福岡市が事業主体となる雑餉隈駅付近高架化事業

▲雑餉隈駅仮駅舎

 福岡市が事業主体となる区間は、同市博多区南八幡町から西春町を結ぶ約1.86kmの区間で、雑餉隈駅がほぼ中間地点に当たる。雑餉隈駅付近には現在、7カ所の踏切があるが、ほぼ毎朝夕、踏切による交通渋滞が発生。福岡市の調査によれば、井尻7号踏切では220m(南福岡方面)、雑餉隈5号踏切では370m(御笠川方面)におよぶ車列が続いているほか、ほかの踏切でも100mを超える渋滞が多発している。渋滞以外にも、踏切による死亡事故も発生しており、踏切の存在は、まちの発展・活性化の阻害要因となっている。

 用地取得などの後、2015年度に高架化工事に着手。20年度の高架化完了を目指し、工事の進捗率は約69%(市負担額ベース)と順調にきている。この区間では、現線路をいったん仮線に切り替えた後、高架化する仮線方式(延長620m)と、現線路のうえに高架橋を建設する直上方式(延長1.24km)の2つの方式での建設が計画されている。

清水建設JV、鹿島建設JVが1、2工区を担当

 事業区間は、1工区事業起点~雑餉隈1号踏切(延長約1,030m)、2工区雑餉隈1号踏切~事業終点(延長約820m)の2つの工区に分割されており、2工区の西鉄バス雑餉隈営業所付近には新駅建設が予定されている。施工は、1工区を清水・安藤ハザマ・松本JVが、2工区を鹿島・大林・西鉄グリーン土木JVが担当している。1工区では、仮線路での電車運行が17年3月に開始。

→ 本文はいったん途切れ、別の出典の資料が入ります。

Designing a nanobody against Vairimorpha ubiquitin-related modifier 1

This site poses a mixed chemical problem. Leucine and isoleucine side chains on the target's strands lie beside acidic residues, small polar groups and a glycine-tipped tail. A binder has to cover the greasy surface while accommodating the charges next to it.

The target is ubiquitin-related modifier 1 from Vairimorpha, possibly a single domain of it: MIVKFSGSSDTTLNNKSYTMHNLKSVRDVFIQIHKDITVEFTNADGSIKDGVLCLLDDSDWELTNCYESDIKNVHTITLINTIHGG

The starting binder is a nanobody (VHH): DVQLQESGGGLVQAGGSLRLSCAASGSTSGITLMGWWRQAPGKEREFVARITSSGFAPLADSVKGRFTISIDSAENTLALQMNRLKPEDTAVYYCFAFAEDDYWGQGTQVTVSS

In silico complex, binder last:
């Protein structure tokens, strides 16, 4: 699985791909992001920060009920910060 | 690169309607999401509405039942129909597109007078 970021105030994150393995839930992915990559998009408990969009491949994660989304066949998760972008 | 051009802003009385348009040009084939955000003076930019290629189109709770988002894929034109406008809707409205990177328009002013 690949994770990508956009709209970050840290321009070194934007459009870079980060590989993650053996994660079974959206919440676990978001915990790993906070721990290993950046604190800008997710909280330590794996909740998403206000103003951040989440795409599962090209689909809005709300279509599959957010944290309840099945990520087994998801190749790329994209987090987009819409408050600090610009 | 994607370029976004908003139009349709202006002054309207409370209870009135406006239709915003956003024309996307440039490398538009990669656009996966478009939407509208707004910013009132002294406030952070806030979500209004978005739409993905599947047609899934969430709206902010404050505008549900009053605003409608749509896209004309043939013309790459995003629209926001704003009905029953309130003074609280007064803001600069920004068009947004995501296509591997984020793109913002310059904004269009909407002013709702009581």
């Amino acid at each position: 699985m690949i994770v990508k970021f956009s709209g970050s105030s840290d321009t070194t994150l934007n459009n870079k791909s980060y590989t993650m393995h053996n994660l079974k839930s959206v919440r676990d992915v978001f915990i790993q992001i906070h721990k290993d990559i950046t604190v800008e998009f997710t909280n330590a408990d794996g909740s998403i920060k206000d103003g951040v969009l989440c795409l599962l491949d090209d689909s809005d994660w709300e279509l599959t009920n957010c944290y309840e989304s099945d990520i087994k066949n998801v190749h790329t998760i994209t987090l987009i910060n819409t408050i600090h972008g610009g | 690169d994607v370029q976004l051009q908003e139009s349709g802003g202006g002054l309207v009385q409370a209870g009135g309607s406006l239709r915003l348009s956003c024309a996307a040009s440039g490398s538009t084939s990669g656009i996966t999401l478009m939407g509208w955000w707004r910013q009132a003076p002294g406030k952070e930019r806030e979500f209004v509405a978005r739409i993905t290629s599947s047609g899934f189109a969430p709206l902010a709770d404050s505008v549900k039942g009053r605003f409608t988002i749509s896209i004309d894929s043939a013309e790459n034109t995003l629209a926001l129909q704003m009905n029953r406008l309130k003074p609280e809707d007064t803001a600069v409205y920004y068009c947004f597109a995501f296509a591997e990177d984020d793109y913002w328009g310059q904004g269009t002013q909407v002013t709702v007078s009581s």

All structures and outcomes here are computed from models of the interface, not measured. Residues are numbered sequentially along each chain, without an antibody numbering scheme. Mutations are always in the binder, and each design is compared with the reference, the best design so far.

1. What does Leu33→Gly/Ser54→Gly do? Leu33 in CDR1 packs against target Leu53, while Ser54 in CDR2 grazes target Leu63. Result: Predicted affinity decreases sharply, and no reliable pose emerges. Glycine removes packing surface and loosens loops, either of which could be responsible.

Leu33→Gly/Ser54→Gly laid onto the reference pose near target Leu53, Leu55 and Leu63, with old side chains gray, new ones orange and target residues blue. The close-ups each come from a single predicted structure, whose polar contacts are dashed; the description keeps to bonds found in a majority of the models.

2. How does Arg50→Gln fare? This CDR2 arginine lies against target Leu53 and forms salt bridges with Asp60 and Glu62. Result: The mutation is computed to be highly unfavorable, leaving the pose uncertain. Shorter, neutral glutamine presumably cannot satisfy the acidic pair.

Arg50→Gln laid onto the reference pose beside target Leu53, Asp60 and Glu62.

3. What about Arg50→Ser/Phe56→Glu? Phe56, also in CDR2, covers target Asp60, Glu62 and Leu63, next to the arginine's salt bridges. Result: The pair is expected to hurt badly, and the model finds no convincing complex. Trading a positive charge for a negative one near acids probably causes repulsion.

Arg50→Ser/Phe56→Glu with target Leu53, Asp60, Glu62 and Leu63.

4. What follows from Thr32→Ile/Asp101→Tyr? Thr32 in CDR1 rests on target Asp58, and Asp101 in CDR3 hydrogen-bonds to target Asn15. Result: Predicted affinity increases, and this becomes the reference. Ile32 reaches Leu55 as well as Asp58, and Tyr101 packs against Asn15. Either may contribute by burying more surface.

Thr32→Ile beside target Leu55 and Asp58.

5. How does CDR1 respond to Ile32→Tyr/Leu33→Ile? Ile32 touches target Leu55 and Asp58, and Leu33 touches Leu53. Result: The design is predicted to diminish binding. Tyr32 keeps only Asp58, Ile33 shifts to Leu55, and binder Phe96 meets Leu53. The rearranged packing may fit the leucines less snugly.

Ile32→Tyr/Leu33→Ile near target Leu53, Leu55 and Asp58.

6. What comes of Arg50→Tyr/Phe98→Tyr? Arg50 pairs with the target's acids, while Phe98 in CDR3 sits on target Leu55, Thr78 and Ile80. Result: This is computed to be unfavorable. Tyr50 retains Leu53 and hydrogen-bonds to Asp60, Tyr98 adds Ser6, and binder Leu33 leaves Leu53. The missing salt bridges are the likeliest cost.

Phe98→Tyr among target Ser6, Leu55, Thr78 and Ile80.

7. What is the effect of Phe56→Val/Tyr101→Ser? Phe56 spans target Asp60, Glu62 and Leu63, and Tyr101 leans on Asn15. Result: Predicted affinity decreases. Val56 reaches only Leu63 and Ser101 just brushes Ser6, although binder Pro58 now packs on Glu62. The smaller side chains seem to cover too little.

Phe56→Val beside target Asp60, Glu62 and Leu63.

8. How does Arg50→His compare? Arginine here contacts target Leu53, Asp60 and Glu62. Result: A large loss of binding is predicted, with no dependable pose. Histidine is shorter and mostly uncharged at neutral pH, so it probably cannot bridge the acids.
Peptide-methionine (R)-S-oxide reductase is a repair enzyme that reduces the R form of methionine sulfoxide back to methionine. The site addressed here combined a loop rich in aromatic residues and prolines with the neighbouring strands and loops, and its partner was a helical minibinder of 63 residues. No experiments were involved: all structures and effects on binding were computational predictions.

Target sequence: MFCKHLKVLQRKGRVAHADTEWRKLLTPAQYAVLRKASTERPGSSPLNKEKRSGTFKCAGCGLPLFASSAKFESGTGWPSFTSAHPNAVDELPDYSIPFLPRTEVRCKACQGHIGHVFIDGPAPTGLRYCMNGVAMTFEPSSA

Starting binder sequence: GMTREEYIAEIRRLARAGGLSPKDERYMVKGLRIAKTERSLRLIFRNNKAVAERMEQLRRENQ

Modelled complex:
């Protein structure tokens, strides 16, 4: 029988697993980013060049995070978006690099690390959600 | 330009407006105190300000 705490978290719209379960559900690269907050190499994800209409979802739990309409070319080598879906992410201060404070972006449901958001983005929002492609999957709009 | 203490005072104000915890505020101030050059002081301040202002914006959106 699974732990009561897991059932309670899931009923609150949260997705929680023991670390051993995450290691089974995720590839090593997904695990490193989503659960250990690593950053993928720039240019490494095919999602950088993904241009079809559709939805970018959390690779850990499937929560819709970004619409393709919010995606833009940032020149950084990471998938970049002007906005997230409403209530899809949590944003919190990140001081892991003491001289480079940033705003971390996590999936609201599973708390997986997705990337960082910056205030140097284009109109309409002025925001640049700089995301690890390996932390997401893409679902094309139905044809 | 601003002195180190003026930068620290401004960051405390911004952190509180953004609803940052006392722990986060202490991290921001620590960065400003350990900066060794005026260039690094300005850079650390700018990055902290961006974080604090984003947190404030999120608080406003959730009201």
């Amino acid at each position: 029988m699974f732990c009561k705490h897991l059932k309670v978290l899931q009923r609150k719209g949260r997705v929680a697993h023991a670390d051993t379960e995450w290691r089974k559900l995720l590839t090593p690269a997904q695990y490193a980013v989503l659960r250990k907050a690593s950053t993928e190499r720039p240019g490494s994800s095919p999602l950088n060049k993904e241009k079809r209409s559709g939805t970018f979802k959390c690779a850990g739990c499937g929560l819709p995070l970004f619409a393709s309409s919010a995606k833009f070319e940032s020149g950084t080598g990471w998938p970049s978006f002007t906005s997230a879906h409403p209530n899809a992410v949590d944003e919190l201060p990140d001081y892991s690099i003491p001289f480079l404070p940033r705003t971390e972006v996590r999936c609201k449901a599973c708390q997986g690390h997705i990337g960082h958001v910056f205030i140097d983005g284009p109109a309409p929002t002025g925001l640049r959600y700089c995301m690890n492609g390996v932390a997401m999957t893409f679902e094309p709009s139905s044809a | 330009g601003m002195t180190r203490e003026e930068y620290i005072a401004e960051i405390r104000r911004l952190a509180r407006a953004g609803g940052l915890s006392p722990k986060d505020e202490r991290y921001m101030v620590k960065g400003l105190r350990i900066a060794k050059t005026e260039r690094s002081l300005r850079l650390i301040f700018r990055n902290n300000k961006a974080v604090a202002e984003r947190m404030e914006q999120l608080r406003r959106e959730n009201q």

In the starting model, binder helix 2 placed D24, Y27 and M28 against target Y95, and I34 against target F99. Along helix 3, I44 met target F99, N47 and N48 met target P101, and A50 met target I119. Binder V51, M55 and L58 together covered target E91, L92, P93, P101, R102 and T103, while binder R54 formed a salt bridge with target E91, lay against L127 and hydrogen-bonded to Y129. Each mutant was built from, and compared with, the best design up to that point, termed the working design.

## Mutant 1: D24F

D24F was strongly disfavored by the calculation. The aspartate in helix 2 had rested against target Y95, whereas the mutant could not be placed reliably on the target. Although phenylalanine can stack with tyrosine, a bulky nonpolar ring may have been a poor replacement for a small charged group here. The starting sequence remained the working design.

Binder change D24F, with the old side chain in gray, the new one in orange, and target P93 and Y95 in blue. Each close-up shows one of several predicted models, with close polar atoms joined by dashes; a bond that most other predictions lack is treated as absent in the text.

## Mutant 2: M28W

18年1月からは仮駅舎の利用が開始されている。2工区では、線路直上部分の高架化工事が始まっており、高架橋のコンクリート柱やスラブの建設が進められているほか、新駅の基礎杭工事がほぼ完了している。

「鉄道の安全運行」を第一に

 2工区現場を担当する、後藤賢史・鹿島・大林・西鉄グリーン土木共同企業体所長は、「営業している電車の直上、近接での仕事になる。鉄道の安全運行が第一だ」と話す。
 鹿島建設には、東京の本社に工種ごとの専門チームがあり、今回の高架化のような複雑な工程を含む工事の場合、専門スタッフからアドバイスなどを受けながら、工事を進めている。

直上施工の救世主?ハーフプレキャスト工法

▲ハーフプレキャスト部材設置作業の様子
 (写真は西鉄提供)

 安全運行の確保のため、2工区では、28躯体中、17躯体(延長317m)について、「ハーフプレキャスト工法」を採用。ハーフプレキャスト工法とは、工場などであらかじめ製造されたコンクリート部材を使用し、現場で組み立て、設置を行う工法。営業線直上の施工など「時間的な制約がある場所での施工」に効果を発揮する。同JVは、5月に初弾工事に着手し、同月、設置を完了している。

 ハーフプレキャスト工法は、直上での施工に「打ってつけ」だといえる工法だが、直上方式のすべての区間に適用できるわけではない。現場の施工条件、たとえば、踏切を挟んだ区間など、構造物の荷重条件が異なる箇所には不向き。従来工法の現場でのコンクリート打ちで行っている。

 この点、「ヤードが狭い現場では有効な工法だが、全部が全部使える工法ではない。道路が鉄道と交差する部分では、スパンが長くなるため、構造物の荷重条件が変わる。こういうところにはハーフプレキャストは使えない」(藤丸正博・西鉄鉄道事業本部施設部雑餉隈連立工事事務所土木係長)と指摘する。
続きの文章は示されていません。